- Try it -
The expected output is exactly the lines below, starting at the line with "Next door, binder" and ending at the line with "What if D98S", both included; no other line belongs in it.

- Records provided -
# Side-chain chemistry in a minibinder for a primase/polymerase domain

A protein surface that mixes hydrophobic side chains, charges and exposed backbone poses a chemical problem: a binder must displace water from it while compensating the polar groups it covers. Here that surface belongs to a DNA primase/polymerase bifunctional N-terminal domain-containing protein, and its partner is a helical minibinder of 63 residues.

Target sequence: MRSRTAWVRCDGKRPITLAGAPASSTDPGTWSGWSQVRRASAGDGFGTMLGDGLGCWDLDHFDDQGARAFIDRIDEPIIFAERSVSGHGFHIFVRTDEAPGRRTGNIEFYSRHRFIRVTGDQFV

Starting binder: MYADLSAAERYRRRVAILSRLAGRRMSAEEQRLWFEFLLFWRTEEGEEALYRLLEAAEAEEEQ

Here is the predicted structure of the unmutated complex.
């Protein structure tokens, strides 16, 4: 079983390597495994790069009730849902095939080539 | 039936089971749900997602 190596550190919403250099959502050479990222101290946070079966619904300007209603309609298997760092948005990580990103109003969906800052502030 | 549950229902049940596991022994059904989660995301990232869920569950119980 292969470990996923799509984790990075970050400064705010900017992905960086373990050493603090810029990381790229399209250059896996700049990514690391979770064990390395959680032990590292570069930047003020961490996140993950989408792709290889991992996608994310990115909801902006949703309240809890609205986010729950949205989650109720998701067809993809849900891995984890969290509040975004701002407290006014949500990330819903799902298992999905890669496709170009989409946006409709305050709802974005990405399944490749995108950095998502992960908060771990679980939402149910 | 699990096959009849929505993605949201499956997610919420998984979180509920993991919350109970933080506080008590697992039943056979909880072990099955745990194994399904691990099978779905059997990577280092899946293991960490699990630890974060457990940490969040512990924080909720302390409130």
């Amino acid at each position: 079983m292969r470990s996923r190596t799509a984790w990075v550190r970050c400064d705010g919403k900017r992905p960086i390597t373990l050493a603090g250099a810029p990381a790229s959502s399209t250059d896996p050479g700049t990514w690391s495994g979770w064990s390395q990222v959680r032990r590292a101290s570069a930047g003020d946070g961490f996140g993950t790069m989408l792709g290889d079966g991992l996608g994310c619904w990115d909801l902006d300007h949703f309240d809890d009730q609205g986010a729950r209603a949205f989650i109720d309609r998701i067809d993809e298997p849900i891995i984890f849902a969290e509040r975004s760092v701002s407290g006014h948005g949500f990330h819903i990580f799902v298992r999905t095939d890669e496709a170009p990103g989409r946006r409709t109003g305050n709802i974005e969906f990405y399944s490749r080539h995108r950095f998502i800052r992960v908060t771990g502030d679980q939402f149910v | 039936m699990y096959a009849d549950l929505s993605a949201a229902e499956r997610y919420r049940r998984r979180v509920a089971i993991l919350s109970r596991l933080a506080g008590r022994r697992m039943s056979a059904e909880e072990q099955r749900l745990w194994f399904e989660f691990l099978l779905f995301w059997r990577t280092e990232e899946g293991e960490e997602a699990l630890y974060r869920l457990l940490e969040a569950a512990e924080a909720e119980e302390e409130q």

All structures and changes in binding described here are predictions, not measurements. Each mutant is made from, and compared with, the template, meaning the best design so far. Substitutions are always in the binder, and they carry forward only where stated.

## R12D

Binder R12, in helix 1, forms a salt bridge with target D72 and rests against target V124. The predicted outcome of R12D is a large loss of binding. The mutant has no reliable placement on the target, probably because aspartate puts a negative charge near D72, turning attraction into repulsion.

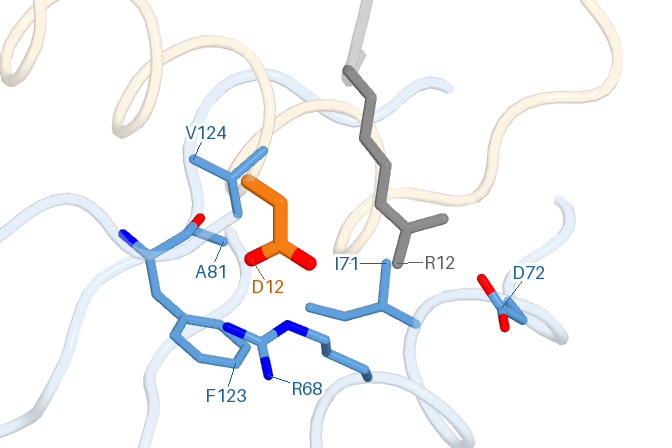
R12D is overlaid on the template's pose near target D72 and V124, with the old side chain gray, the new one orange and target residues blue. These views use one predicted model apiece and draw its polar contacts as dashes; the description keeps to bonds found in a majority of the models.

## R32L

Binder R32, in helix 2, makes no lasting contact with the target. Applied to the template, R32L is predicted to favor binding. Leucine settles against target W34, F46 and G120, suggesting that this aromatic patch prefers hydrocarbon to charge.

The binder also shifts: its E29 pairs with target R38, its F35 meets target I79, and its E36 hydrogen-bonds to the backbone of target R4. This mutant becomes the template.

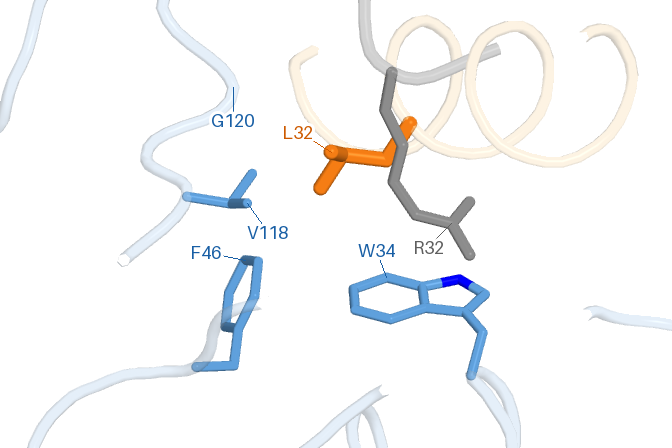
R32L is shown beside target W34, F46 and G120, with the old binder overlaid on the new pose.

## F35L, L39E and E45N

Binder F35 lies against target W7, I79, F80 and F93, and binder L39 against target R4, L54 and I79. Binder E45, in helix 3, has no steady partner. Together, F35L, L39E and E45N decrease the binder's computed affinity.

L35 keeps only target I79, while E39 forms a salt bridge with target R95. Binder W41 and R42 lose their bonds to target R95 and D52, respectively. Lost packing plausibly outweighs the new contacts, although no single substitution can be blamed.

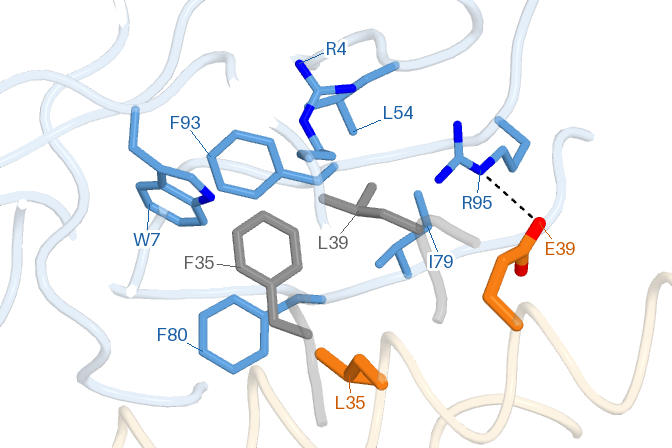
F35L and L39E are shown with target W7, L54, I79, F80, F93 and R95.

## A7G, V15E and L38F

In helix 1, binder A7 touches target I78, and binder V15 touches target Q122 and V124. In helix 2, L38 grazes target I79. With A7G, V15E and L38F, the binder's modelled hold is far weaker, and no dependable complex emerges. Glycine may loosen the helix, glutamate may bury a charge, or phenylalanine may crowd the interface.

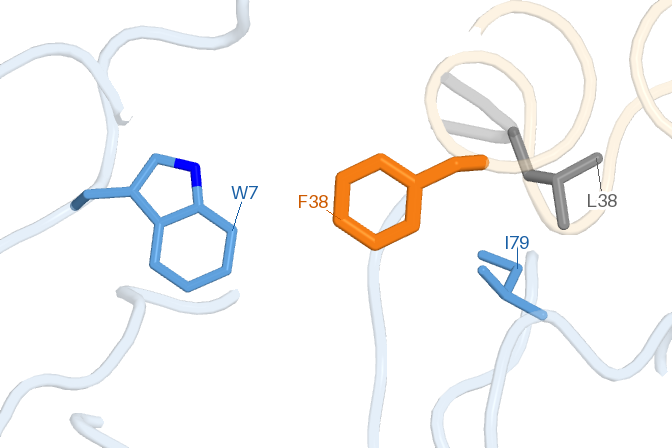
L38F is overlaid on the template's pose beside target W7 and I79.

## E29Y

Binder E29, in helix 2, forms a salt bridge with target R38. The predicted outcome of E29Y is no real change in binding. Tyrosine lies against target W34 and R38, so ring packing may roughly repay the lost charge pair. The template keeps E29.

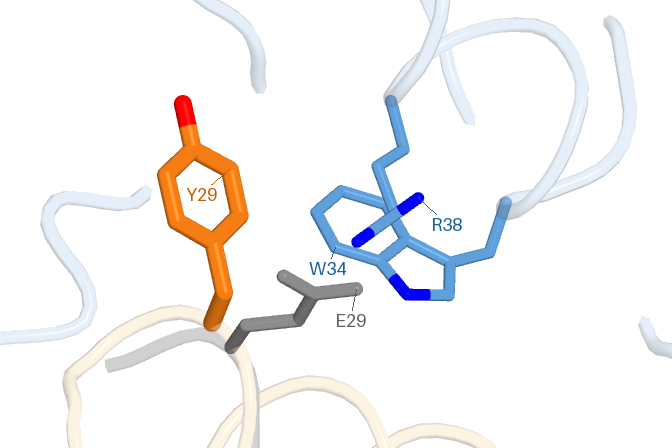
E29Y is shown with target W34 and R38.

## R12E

...

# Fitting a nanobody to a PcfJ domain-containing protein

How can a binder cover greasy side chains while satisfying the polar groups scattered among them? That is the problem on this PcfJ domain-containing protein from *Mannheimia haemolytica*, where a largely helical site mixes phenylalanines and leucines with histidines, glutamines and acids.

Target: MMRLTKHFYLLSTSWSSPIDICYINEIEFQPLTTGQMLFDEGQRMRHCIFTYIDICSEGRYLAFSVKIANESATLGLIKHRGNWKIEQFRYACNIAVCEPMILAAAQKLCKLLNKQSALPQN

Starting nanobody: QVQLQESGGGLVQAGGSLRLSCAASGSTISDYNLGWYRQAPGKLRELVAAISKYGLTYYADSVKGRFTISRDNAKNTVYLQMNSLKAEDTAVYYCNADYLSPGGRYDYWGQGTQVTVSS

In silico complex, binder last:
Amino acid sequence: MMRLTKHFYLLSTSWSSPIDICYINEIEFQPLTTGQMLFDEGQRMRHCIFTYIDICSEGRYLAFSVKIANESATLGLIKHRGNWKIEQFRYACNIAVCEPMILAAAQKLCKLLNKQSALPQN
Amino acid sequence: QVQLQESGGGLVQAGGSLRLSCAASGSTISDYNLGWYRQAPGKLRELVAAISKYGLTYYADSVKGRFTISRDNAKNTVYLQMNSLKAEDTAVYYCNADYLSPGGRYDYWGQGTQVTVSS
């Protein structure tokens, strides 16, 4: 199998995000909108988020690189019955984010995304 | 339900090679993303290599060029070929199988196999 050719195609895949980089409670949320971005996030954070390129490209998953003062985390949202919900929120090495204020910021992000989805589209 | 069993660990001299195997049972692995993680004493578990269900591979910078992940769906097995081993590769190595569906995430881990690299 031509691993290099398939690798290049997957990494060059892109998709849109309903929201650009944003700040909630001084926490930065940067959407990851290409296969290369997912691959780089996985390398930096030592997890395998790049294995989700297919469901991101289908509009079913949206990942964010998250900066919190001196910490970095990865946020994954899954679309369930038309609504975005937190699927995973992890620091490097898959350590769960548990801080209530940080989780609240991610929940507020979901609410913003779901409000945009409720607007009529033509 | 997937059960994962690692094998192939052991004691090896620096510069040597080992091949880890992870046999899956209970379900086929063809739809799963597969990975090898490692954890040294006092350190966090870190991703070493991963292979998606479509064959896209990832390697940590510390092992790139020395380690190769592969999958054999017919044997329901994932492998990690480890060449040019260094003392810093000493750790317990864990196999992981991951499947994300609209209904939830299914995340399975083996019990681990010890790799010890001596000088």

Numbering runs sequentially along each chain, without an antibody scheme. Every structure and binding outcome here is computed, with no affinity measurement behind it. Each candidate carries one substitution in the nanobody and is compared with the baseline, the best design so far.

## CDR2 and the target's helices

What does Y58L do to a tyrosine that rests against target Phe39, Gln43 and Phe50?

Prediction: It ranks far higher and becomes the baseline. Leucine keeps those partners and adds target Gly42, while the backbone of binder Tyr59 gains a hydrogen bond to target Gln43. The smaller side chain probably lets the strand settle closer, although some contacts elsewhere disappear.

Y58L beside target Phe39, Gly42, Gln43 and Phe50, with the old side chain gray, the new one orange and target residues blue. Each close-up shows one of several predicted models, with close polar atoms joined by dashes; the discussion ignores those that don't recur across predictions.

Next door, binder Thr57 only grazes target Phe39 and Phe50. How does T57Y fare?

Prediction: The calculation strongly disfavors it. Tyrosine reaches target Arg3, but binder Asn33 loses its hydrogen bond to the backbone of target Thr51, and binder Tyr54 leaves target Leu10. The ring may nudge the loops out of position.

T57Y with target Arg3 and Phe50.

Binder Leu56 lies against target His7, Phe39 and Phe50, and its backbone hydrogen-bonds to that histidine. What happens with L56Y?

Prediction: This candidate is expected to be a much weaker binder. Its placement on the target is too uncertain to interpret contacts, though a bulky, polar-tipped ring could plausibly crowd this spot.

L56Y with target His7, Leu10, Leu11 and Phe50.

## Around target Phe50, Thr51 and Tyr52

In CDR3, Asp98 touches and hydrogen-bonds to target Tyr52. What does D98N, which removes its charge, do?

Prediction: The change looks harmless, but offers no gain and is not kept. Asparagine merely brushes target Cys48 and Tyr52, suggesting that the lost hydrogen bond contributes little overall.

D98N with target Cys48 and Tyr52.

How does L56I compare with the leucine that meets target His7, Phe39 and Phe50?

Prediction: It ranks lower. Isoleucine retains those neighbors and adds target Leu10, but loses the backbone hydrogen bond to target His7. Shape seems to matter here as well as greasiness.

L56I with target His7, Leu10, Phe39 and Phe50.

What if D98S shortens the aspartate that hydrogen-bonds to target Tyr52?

- Solution to the exercise -
Next door, binder Thr57 only grazes target Phe39 and Phe50. How does T57Y fare?

Prediction: The calculation strongly disfavors it. Tyrosine reaches target Arg3, but binder Asn33 loses its hydrogen bond to the backbone of target Thr51, and binder Tyr54 leaves target Leu10. The ring may nudge the loops out of position.

T57Y with target Arg3 and Phe50.

Binder Leu56 lies against target His7, Phe39 and Phe50, and its backbone hydrogen-bonds to that histidine. What happens with L56Y?

Prediction: This candidate is expected to be a much weaker binder. Its placement on the target is too uncertain to interpret contacts, though a bulky, polar-tipped ring could plausibly crowd this spot.

L56Y with target His7, Leu10, Leu11 and Phe50.

## Around target Phe50, Thr51 and Tyr52

In CDR3, Asp98 touches and hydrogen-bonds to target Tyr52. What does D98N, which removes its charge, do?

Prediction: The change looks harmless, but offers no gain and is not kept. Asparagine merely brushes target Cys48 and Tyr52, suggesting that the lost hydrogen bond contributes little overall.

D98N with target Cys48 and Tyr52.

How does L56I compare with the leucine that meets target His7, Phe39 and Phe50?

Prediction: It ranks lower. Isoleucine retains those neighbors and adds target Leu10, but loses the backbone hydrogen bond to target His7. Shape seems to matter here as well as greasiness.

L56I with target His7, Leu10, Phe39 and Phe50.

What if D98S shortens the aspartate that hydrogen-bonds to target Tyr52?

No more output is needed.